【映画コラム】少女から大人の女優へ『メアリーの総て』『輪違屋糸里 京女たちの幕末』

2018年12月15日 / 16:57

 続いては『壬生義士伝』に続く浅田次郎原作の新選組外伝『輪違屋糸里 京女たちの幕末』。

 幕末、壬生浪士組が新選組へと転化していくさまを、土方歳三(溝端淳平)を慕う京・島原輪違屋の天神・糸里(藤野涼子)、平山五郎(佐藤隆太)の恋人で桔梗屋天神の吉栄(松井玲奈)、芹澤鴨(塚本高史)の愛人・お梅(田畑智子)といった女性の視点から描く。

 本作のクライマックスは、土方らによる、芹澤、平山の暗殺だが、それに協力した女性たちがいたというのは浅田流の新解釈。芹澤の屈折を巧みに表現した塚本と、本作の撮影当時は、まだ16歳だった藤野の熱演が印象に残る。

 『ソロモンの偽証』二部作(15)でデビューした藤野涼子(芸名は同作で演じた役名から取られた)は、続く連続テレビ小説「ひよっこ」(17)でも注目を集め、本作(撮影は『ひよっこ』の前に行われた)が時代劇初挑戦となった。

 両親や周囲から「古風な顔だから、かつらや着物が似合うのでは?」と言われ、自身も時代劇には興味を持っていたという藤野。本作の主人公の糸里と撮影時の藤野は同い年だったが、糸里は江戸時代の女性で、しかも舞妓ということで、その生き方は全く異なる。

 それ故、少女から大人の女性へと変わっていく糸里の心情を、加島幹也監督から一つ一つ丁寧に教えられながら演じたという。

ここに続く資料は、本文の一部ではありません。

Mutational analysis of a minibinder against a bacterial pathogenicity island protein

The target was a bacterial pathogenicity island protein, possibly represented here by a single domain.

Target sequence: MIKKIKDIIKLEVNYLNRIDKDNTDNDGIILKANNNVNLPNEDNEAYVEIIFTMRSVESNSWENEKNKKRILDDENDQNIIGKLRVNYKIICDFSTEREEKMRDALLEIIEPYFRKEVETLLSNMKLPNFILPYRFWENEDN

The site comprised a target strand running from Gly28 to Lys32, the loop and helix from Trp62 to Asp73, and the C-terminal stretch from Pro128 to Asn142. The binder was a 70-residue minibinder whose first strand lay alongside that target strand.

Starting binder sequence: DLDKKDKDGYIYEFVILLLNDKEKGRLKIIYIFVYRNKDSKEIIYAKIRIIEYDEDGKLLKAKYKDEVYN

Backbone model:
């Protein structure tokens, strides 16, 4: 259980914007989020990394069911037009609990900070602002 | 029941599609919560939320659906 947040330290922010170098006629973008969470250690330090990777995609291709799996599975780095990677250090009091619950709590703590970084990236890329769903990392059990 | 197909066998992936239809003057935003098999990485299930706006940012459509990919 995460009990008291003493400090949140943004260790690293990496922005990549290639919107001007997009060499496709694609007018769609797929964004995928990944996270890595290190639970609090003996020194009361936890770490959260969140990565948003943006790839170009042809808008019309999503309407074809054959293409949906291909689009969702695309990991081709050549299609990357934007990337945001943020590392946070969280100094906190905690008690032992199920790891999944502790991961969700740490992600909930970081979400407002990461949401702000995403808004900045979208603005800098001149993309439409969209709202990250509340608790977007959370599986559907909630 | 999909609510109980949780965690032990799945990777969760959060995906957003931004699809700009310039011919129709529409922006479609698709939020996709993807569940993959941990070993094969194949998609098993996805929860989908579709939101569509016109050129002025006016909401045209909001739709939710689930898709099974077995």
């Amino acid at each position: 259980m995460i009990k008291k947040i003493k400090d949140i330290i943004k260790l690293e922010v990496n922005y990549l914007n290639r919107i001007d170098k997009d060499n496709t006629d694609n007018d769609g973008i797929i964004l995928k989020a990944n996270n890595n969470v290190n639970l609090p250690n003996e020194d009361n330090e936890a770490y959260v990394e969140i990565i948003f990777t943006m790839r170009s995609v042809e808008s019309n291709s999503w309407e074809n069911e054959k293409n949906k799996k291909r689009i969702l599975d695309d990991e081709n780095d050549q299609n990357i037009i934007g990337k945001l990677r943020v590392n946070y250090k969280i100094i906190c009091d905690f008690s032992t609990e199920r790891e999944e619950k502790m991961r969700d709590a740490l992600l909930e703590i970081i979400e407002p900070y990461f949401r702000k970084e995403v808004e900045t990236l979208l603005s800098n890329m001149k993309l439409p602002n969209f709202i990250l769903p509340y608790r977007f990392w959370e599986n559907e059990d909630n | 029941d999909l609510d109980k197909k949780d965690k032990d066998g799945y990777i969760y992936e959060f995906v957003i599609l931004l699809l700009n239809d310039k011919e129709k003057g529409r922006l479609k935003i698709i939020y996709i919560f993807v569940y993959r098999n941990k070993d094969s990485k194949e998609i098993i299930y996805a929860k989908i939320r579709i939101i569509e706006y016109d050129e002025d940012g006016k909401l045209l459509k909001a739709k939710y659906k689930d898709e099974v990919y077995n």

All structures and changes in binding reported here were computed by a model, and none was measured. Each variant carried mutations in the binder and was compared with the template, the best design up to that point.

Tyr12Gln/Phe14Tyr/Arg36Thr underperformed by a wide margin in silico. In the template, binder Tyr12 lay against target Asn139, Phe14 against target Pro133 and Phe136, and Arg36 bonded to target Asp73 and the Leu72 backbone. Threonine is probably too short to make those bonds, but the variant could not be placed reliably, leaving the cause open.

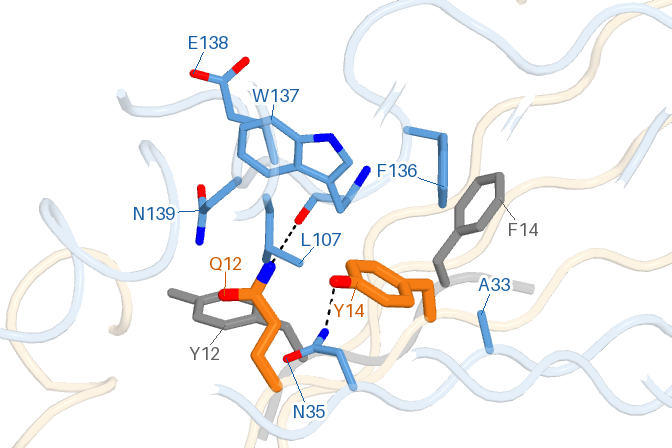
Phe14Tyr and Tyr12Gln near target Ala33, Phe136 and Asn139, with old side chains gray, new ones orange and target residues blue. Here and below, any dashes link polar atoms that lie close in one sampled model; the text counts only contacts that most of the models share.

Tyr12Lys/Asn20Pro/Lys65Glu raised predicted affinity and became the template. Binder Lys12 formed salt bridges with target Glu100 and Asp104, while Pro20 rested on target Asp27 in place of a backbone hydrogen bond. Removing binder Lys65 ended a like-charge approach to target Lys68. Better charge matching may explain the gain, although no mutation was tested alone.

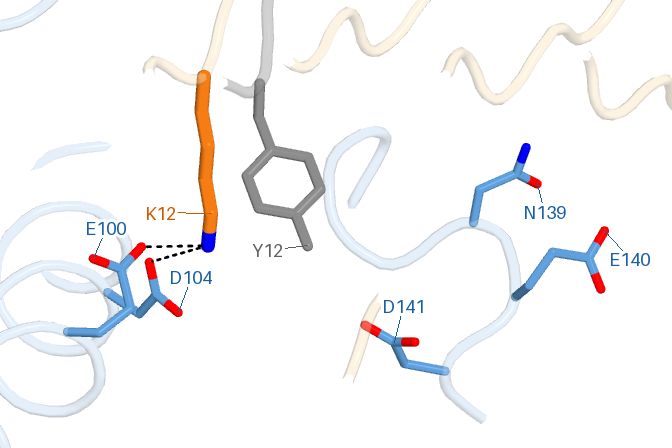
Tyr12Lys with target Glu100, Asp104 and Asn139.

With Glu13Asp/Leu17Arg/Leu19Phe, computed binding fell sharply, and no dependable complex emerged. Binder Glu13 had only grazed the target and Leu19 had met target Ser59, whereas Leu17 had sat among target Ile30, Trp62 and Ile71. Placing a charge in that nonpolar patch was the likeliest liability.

 「この作品は私にとって、学生から大人へと考え方が変わる第一歩になりました」と語る藤野。憧れの女優はオードリー・ヘプバーンで、将来は『麗しのサブリナ』(54)のような映画にも出てみたいという。

 どちらも今後が楽しみな2人の女優。次はどんな役で観客の前に姿を現すのだろうか。